Mom would go out to the patio and take a nap in the sunshine after lunch. Not to shabby!

Mimi S.
Posted: Monday, April 1, 2019 9:41 AM
Joined: 11/29/2011
Posts: 7027

Welcome to our world pabrocib. I'm so glad you found our site.  Wow, you do have a history of AD and I understand your concern. You might want to investigate if you have the familial AD. Even if you have, I think your chances are still 50/50. Although with the other marker you have, your chances may have increased. Being involved in clinical trials is great because you get such good testing.

You might want to consider getting a complete diagnostic work up. From your library check out Doraiswamy and Gwyther. In any event, this will give you a base line if you do begin to see symptoms..

Iris's comments, especially her advice on Best Practices , in my opinion, is the way to go. Physical exercise has been shown to build new brain tissue. No smoking and limited alcohol.


You might want to think about becoming active at your local Alz. Assoc. office.


On the other hand, please do get involved in one or more activities that have nothing to do with dementia. You are doing everything you can to slow down it's appearance, if it's in the cards. So enjoy retirement.
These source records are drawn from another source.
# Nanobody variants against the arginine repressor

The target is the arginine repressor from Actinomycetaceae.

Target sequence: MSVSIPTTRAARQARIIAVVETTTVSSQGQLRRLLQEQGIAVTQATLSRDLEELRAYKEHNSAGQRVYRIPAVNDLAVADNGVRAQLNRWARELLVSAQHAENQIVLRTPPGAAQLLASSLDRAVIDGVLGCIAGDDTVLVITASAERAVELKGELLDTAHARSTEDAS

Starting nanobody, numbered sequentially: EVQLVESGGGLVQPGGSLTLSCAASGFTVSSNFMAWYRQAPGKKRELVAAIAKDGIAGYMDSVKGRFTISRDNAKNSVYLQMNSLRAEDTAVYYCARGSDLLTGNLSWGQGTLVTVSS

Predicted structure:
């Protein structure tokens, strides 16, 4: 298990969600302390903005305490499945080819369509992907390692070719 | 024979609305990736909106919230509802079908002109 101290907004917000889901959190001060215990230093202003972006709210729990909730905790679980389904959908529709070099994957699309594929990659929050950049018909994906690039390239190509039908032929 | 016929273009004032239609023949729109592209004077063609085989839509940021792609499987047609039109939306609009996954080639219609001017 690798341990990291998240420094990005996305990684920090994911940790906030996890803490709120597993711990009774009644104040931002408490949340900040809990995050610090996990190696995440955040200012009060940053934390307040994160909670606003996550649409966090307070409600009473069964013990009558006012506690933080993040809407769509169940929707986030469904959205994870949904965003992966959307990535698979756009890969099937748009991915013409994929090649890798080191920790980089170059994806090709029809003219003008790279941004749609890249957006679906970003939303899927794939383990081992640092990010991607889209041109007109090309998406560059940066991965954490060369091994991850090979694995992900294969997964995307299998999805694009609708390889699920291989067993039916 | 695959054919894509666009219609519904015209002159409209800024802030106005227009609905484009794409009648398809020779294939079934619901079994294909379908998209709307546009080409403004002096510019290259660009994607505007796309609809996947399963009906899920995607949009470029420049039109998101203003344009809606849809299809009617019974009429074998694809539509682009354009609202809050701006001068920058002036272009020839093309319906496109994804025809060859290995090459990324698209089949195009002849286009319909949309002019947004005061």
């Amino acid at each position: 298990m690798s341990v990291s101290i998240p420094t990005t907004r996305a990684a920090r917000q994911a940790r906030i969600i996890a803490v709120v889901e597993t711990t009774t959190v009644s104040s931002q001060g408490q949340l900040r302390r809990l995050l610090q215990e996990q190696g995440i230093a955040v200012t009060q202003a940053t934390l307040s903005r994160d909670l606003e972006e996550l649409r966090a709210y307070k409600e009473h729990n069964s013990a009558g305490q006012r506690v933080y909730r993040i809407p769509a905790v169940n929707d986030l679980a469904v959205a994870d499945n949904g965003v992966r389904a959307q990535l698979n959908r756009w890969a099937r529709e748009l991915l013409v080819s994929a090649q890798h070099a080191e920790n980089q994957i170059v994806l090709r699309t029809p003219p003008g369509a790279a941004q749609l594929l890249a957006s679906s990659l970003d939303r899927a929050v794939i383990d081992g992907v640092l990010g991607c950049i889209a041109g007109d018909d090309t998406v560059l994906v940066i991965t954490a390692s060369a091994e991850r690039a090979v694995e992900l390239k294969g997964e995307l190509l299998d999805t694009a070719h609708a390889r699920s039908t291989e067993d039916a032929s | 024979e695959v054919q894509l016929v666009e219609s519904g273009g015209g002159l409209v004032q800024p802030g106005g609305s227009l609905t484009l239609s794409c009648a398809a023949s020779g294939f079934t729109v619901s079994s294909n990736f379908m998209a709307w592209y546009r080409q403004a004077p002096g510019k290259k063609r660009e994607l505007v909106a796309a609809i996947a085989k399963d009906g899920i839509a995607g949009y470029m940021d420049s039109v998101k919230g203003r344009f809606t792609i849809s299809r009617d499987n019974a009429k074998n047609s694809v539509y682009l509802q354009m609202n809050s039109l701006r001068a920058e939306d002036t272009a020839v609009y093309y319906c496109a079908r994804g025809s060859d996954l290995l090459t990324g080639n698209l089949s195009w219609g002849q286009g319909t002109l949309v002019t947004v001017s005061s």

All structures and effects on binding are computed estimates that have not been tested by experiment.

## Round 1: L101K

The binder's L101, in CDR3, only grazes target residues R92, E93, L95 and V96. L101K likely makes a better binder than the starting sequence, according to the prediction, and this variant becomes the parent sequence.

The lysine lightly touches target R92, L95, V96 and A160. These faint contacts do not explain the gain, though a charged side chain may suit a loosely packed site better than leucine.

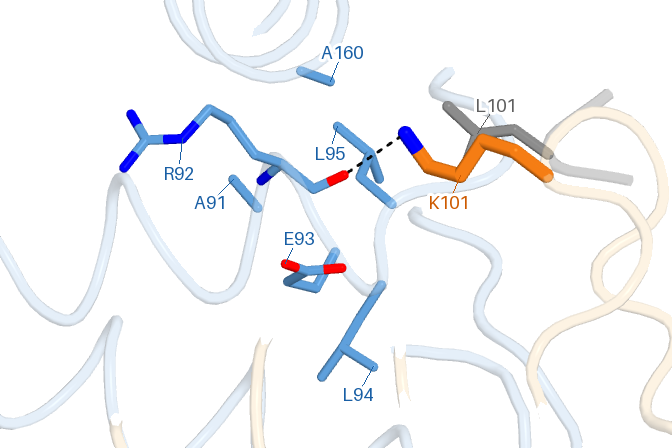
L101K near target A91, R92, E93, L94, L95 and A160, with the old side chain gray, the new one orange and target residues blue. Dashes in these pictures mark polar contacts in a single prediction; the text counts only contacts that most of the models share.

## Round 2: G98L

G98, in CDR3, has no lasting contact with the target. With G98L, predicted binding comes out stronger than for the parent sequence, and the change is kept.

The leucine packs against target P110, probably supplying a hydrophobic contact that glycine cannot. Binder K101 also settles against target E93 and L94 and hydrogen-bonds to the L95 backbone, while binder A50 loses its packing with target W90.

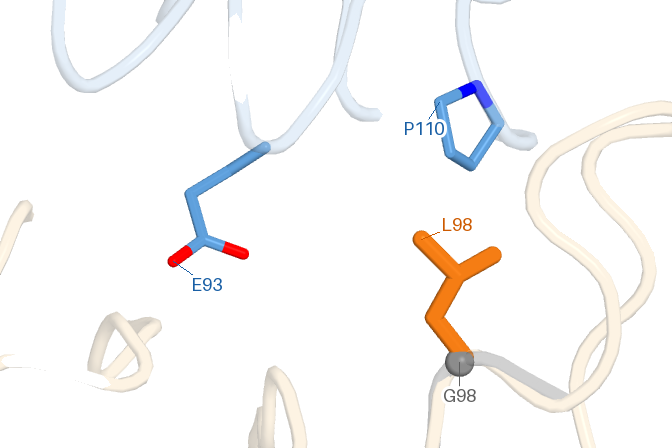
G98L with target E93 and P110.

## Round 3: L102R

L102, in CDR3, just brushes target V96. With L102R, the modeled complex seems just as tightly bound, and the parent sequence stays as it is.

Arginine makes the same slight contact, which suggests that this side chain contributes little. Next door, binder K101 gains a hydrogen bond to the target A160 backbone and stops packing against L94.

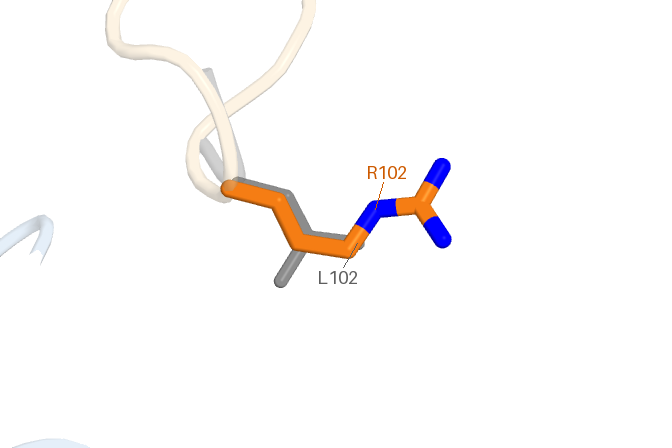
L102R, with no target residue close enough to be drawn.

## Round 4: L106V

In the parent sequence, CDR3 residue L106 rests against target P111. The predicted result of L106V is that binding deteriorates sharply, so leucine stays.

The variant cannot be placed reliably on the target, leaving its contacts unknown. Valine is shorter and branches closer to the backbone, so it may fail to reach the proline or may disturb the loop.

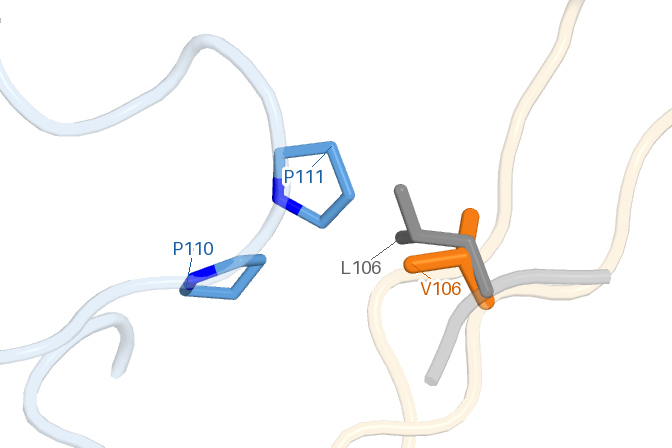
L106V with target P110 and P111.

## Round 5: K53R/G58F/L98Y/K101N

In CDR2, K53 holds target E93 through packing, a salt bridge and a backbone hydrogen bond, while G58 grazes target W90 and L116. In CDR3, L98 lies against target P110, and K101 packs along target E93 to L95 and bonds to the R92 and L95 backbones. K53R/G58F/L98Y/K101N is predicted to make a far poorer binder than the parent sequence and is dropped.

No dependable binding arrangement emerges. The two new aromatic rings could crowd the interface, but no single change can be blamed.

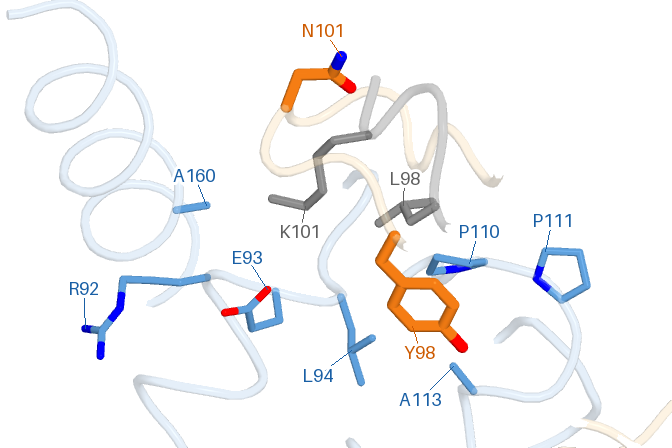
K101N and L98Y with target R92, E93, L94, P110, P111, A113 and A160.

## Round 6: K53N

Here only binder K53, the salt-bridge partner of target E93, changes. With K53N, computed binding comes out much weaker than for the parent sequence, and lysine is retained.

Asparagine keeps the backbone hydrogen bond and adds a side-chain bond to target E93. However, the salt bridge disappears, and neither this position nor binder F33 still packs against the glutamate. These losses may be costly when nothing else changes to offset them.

Is your husband also retired?
Posted: Monday, April 1, 2019 10:09 AM
Joined: 7/16/2017
Posts: 7

Thanks for responding and being welcoming, Mimi.

My husband is horrible. (He's great.) He's a total workaholic. He retired from his every day in the office practice, but treats people around the world. He has an expertise, and has done research, in a niche diagnosis that is still in demand. He also works with a small theater group and they just put on a production this past weekend. Seeing a "central casting" bald, bearded shrink in stage make up is not something I'm used to.

I was in a local Alzheimer's support group when my mother was alive, but feel this is a little different. I'm going to set up a private Facebook group for my cousins, so that I can share what I learned from the course below.

My husband attended a few years ago, I am going this year:


I do try to stay active, eat well, and am not much of a drinker. But I get a bit angry because my mother and aunt did every.single.thing.right. Genes have a particular way of doing us in. 

In other news, I feel it's OK to take more risks, how about a motor scooter? 



Mimi S.
Posted: Monday, April 1, 2019 10:43 AM
Joined: 11/29/2011
Posts: 7027

Hey, in Florida, the scooter sounds great.

And even if we live a perfect Best Practices, if we are destined to get it, we will. Best Practices gives us hope for delaying the onset and then slowing down its progression.

I know with your history, it's hard not to worry, but on that scooter you'll be watchijg where you're going and not what's apt to be in the future.

Iris L.
Posted: Monday, April 1, 2019 1:54 PM
Joined: 12/15/2011
Posts: 18723

Mimi is right.  Following Best Practices has the potential to allow us time to get our affairs in order, to make plans for the future and to spend quality time with our loved ones.  Best Practices is not promoted as a cure.